What you have to do: Each record below is to be copied word for word, with pictures removed.

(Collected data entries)

- Opening Delimiter -

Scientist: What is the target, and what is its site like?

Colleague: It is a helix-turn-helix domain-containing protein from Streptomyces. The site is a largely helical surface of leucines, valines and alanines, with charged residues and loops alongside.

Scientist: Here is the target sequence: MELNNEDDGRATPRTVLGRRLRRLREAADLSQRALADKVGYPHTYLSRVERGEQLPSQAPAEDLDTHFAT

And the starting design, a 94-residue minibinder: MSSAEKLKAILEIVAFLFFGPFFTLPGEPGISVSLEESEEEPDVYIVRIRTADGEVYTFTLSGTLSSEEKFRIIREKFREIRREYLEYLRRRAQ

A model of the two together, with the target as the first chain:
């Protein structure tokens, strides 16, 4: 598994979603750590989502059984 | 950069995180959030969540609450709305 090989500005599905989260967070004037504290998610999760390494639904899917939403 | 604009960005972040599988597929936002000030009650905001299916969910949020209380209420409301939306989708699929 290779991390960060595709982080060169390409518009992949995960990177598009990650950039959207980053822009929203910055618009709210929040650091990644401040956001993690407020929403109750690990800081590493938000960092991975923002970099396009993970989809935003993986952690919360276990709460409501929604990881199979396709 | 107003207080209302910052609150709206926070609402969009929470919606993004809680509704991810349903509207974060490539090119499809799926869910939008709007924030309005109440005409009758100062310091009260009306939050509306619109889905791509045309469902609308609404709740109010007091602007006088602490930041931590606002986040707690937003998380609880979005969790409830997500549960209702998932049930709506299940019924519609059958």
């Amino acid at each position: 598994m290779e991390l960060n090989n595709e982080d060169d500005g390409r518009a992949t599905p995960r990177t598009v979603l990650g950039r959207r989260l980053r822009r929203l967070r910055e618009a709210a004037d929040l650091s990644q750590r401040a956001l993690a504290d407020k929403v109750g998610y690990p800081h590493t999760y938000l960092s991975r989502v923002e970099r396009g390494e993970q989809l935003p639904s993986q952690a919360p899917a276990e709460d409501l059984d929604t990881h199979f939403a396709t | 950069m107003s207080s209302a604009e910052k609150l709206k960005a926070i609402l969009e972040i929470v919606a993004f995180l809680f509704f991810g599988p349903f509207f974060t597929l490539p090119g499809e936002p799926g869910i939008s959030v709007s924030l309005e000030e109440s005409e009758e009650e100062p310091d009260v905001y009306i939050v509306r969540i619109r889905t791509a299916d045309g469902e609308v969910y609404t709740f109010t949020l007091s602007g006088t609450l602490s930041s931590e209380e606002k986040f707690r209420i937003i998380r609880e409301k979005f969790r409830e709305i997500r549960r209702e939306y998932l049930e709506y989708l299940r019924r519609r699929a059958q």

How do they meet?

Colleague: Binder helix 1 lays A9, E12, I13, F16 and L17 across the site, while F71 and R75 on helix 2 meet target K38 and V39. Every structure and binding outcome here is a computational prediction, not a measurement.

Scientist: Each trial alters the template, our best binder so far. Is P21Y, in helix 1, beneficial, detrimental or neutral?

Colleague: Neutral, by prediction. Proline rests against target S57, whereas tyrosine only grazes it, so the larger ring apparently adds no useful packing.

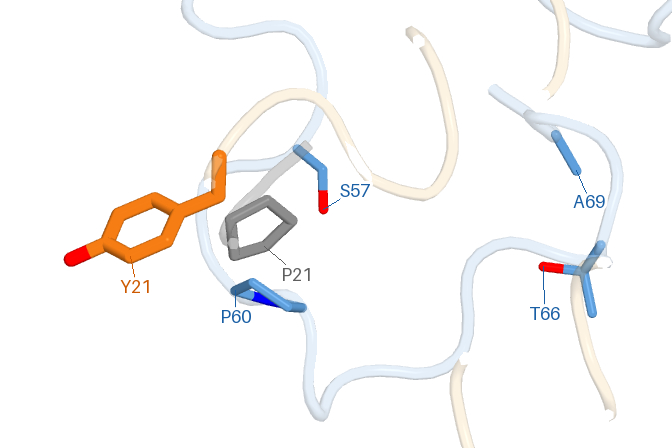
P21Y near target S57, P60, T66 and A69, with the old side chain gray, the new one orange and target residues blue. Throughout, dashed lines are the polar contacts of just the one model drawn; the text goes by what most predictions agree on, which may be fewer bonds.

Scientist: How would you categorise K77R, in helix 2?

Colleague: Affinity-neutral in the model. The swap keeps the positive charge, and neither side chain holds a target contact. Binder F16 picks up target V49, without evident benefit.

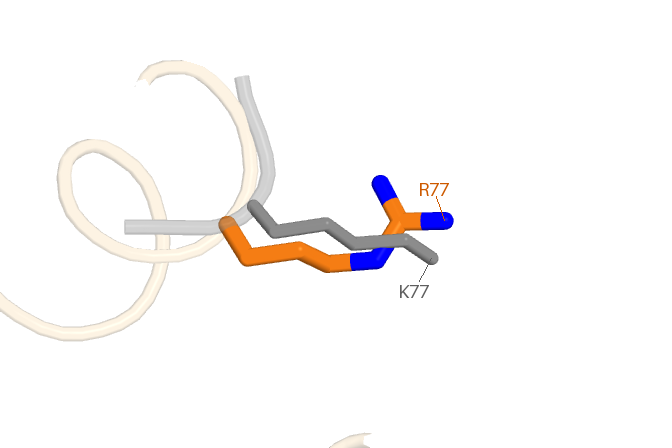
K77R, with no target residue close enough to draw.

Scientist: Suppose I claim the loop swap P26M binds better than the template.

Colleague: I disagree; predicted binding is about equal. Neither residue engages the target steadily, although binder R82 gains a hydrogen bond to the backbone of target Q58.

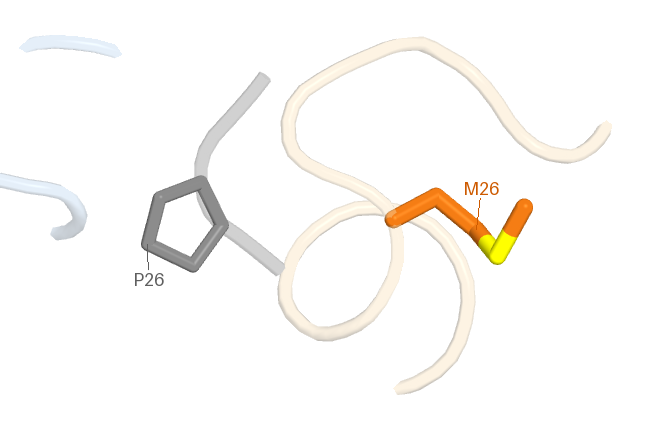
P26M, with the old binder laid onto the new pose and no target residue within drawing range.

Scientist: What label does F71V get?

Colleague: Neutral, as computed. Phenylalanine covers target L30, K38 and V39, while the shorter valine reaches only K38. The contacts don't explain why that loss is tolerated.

- Closing Delimiter -

Result of the task:
Scientist: What is the target, and what is its site like?

Colleague: It is a helix-turn-helix domain-containing protein from Streptomyces. The site is a largely helical surface of leucines, valines and alanines, with charged residues and loops alongside.

Scientist: Here is the target sequence: MELNNEDDGRATPRTVLGRRLRRLREAADLSQRALADKVGYPHTYLSRVERGEQLPSQAPAEDLDTHFAT

And the starting design, a 94-residue minibinder: MSSAEKLKAILEIVAFLFFGPFFTLPGEPGISVSLEESEEEPDVYIVRIRTADGEVYTFTLSGTLSSEEKFRIIREKFREIRREYLEYLRRRAQ

A model of the two together, with the target as the first chain:
């Protein structure tokens, strides 16, 4: 598994979603750590989502059984 | 950069995180959030969540609450709305 090989500005599905989260967070004037504290998610999760390494639904899917939403 | 604009960005972040599988597929936002000030009650905001299916969910949020209380209420409301939306989708699929 290779991390960060595709982080060169390409518009992949995960990177598009990650950039959207980053822009929203910055618009709210929040650091990644401040956001993690407020929403109750690990800081590493938000960092991975923002970099396009993970989809935003993986952690919360276990709460409501929604990881199979396709 | 107003207080209302910052609150709206926070609402969009929470919606993004809680509704991810349903509207974060490539090119499809799926869910939008709007924030309005109440005409009758100062310091009260009306939050509306619109889905791509045309469902609308609404709740109010007091602007006088602490930041931590606002986040707690937003998380609880979005969790409830997500549960209702998932049930709506299940019924519609059958």
């Amino acid at each position: 598994m290779e991390l960060n090989n595709e982080d060169d500005g390409r518009a992949t599905p995960r990177t598009v979603l990650g950039r959207r989260l980053r822009r929203l967070r910055e618009a709210a004037d929040l650091s990644q750590r401040a956001l993690a504290d407020k929403v109750g998610y690990p800081h590493t999760y938000l960092s991975r989502v923002e970099r396009g390494e993970q989809l935003p639904s993986q952690a919360p899917a276990e709460d409501l059984d929604t990881h199979f939403a396709t | 950069m107003s207080s209302a604009e910052k609150l709206k960005a926070i609402l969009e972040i929470v919606a993004f995180l809680f509704f991810g599988p349903f509207f974060t597929l490539p090119g499809e936002p799926g869910i939008s959030v709007s924030l309005e000030e109440s005409e009758e009650e100062p310091d009260v905001y009306i939050v509306r969540i619109r889905t791509a299916d045309g469902e609308v969910y609404t709740f109010t949020l007091s602007g006088t609450l602490s930041s931590e209380e606002k986040f707690r209420i937003i998380r609880e409301k979005f969790r409830e709305i997500r549960r209702e939306y998932l049930e709506y989708l299940r019924r519609r699929a059958q």

How do they meet?

Colleague: Binder helix 1 lays A9, E12, I13, F16 and L17 across the site, while F71 and R75 on helix 2 meet target K38 and V39. Every structure and binding outcome here is a computational prediction, not a measurement.

Scientist: Each trial alters the template, our best binder so far. Is P21Y, in helix 1, beneficial, detrimental or neutral?

Colleague: Neutral, by prediction. Proline rests against target S57, whereas tyrosine only grazes it, so the larger ring apparently adds no useful packing.

P21Y near target S57, P60, T66 and A69, with the old side chain gray, the new one orange and target residues blue. Throughout, dashed lines are the polar contacts of just the one model drawn; the text goes by what most predictions agree on, which may be fewer bonds.

Scientist: How would you categorise K77R, in helix 2?

Colleague: Affinity-neutral in the model. The swap keeps the positive charge, and neither side chain holds a target contact. Binder F16 picks up target V49, without evident benefit.

K77R, with no target residue close enough to draw.

Scientist: Suppose I claim the loop swap P26M binds better than the template.

Colleague: I disagree; predicted binding is about equal. Neither residue engages the target steadily, although binder R82 gains a hydrogen bond to the backbone of target Q58.

P26M, with the old binder laid onto the new pose and no target residue within drawing range.

Scientist: What label does F71V get?

Colleague: Neutral, as computed. Phenylalanine covers target L30, K38 and V39, while the shorter valine reaches only K38. The contacts don't explain why that loss is tolerated.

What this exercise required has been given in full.